The children found the bronze-covered oak-leaf wreath particularly interesting. When Arthur announced that he had won it as a wrestler, Irma squinted at him dubiously, but it seemed quite straightforward to Moses that a Goliath should win every battle.
They also tried in vain to liberate the bottle locked in the Tantalus, in which a darkened residue of the golden fluid still sloshed back and forth. Irma refused to believe that no one had managed to drink a drop of it in nearly a hundred years. ‘I’d just have broken the lock,’ she said.
‘And what if the stuff didn’t taste nice?’
‘I wouldn’t care,’ said Irma. ‘At least I’d know.’

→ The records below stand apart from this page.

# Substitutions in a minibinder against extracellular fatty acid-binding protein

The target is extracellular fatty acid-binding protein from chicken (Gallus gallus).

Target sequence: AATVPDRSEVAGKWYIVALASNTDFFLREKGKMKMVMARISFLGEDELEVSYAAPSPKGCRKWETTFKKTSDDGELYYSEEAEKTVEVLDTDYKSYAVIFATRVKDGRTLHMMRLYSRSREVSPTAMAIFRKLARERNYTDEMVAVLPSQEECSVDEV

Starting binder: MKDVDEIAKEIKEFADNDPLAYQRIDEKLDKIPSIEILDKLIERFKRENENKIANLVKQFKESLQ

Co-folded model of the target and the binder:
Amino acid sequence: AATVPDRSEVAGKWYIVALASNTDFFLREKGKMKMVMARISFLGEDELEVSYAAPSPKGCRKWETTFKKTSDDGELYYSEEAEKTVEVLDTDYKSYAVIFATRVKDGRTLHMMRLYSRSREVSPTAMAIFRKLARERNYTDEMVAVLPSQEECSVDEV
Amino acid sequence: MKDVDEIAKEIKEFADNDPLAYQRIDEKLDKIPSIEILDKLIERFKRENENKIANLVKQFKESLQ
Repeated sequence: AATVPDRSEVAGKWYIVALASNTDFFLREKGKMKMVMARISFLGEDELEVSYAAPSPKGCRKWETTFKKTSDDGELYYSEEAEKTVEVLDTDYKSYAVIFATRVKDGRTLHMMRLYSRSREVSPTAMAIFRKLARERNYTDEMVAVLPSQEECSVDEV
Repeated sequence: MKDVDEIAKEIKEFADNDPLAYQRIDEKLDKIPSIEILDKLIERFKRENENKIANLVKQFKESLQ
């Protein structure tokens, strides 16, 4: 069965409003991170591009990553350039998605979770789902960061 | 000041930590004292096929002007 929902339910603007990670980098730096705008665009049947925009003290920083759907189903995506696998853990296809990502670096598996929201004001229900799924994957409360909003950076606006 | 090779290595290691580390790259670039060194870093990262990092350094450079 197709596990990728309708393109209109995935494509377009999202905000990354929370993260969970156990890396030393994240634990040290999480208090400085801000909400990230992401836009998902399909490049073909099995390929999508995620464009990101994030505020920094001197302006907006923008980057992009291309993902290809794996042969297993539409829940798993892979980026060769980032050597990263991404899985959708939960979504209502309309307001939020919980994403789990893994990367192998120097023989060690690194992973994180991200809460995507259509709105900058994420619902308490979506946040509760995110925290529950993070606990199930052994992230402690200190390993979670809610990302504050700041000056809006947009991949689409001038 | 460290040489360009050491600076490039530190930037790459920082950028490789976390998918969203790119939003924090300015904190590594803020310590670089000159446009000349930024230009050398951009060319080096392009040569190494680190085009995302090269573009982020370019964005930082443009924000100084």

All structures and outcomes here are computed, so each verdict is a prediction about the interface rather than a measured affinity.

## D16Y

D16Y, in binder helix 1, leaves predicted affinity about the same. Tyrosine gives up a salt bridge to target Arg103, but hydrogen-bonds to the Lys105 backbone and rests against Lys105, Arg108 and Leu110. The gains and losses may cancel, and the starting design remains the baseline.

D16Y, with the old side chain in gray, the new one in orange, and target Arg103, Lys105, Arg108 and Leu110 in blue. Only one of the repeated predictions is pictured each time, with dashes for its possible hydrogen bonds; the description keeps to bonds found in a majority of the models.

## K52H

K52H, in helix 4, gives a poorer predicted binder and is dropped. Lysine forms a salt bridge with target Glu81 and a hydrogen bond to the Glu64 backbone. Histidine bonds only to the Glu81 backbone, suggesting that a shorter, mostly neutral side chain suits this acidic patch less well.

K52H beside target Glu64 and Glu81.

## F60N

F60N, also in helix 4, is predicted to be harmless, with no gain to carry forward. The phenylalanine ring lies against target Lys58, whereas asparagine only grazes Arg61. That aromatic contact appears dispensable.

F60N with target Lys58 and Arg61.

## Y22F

Arthur had decided not really to be there that day, and not to call anybody. Tomorrow or the day after it would still be soon enough to inform his family about all the surprising changes in his life. By tomorrow or the day after, he had tried to persuade himself, he could certainly have found the correct form for that communication.
But then there was a ring at the flat doorbell, and when he opened up, Hinda was standing there and handed him a big bouquet.

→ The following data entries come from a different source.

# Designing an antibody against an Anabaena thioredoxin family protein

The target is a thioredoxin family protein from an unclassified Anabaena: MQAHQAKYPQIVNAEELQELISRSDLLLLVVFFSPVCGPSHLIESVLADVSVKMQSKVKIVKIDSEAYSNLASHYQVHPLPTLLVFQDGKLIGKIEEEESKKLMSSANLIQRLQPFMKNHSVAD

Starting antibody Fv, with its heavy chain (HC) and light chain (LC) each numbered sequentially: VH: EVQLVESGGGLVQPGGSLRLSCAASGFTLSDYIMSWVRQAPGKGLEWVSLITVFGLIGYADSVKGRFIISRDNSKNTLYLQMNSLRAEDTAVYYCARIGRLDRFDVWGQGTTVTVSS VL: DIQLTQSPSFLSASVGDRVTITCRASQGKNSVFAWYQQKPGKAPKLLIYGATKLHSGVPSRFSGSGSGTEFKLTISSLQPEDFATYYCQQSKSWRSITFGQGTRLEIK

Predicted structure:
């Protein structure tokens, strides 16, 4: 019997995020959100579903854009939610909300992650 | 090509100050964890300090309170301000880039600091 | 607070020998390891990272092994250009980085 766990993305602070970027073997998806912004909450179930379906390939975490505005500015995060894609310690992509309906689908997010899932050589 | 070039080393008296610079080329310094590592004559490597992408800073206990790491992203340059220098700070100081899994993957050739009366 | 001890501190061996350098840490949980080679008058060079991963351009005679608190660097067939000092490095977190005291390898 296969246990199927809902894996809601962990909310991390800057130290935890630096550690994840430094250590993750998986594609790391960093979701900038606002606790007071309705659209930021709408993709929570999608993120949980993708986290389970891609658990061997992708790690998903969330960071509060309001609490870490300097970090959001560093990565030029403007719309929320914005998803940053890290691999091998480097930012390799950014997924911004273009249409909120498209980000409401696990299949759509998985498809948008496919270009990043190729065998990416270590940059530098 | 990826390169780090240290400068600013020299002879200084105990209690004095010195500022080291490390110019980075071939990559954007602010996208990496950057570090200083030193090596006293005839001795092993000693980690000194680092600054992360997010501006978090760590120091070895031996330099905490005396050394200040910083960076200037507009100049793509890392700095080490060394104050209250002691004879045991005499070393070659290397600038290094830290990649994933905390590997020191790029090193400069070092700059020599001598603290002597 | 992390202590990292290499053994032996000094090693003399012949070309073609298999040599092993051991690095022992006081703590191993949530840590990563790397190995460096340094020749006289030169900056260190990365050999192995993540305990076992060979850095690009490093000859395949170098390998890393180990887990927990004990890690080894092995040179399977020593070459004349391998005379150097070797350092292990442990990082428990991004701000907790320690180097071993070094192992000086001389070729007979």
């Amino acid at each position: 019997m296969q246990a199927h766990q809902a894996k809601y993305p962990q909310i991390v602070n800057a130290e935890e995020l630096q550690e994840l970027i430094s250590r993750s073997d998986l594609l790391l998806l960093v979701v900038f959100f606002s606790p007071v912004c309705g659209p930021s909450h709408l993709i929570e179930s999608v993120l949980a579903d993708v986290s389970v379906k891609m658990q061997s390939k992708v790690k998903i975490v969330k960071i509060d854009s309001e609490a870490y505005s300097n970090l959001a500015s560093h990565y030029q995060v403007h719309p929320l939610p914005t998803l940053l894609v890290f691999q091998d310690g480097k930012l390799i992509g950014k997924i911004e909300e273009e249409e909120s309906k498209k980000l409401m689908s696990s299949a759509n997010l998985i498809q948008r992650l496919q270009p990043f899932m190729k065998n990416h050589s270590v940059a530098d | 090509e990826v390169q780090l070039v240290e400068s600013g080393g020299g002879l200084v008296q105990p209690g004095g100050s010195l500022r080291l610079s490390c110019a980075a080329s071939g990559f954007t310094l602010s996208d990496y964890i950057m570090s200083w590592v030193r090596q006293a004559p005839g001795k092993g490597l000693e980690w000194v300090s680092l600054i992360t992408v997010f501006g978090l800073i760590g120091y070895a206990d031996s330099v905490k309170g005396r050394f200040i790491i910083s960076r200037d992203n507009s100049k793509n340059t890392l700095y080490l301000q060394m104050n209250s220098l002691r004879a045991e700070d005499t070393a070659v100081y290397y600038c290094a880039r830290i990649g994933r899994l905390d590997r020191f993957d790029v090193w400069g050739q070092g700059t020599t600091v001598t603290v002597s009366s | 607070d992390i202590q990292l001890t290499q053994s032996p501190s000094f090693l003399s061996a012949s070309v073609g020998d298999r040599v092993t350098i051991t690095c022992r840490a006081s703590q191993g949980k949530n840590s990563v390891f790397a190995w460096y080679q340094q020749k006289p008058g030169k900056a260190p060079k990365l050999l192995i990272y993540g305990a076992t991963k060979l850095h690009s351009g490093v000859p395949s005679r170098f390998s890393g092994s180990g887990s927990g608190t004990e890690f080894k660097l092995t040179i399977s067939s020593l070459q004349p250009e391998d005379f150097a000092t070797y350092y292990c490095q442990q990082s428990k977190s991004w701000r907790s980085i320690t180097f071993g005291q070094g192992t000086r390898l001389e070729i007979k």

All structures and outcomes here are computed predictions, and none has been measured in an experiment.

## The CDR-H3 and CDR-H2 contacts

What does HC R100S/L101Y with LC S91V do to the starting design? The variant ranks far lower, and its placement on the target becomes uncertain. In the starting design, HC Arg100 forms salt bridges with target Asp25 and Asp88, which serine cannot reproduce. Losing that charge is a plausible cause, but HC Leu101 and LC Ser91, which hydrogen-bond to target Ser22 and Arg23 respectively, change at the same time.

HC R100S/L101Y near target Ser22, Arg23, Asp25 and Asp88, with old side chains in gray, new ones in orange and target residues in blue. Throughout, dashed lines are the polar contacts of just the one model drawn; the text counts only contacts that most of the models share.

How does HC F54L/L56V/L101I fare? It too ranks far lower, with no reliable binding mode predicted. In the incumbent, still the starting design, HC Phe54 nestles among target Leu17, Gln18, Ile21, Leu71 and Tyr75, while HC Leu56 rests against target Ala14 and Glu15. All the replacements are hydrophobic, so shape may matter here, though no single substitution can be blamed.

‘Where’s your wife?’ she asked.
He must have looked stupid, with his startled facial expression, because she said very pityingly, ‘Arthur!’ just as she had, as the older sister, always said ‘Arthur!’ when her little brother didn’t understand the world. ‘When someone from Zurich gets married, here or elsewhere, the banns are posted at the city hall for four weeks. Didn’t you think about that?’
No, he hadn’t thought about that.
‘The whole community’s talking about it. Zalman says, “If he wants to make a secret of it, then let him have his secret.” But now that it’s happened… I’m just too curious. Where is she?’
They knew everything.
They knew nothing at all, because there hadn’t been anything about the two children in the banns.
‘Otherwise I’d have brought presents for them!’ Hinda was very disappointed.
‘That doesn’t matter,’ said Irma. ‘We’ll take them later, too.’ Then they all talked at the same time, couldn’t find any words and therefore used a lot, had to look at each other and hug and look again, and Arthur for once didn’t stand aside, but was right in the middle, awkwardly proud and proudly awkward.
‘You’re a lucky chap,’ Hinda whispered in his ear. ‘Where did you actually meet her?’
‘At the register office, of course,’ said Arthur. ‘Where else does one meet one’s wife?’
Chanele’s death was as orderly as her life.
Even in her confusion, at the home she never forgot to lay out the things she needed for the next day; she had always done it, so that the following morning you could get dressed and go to the shop without wasting any time. But she didn’t get up, she just lay there and was no longer in a hurry. Her body displayed no unpleasant outward signs of death, as if she had given practical thought to that as well, and wanted to make the chevra’s work easier. Only her thin white hair lay tangled on the pillow, a disorderly sight that she would have not have allowed anyone to see during her lifetime. The dark sheitel by which she was known waited on its stand and was no longer needed.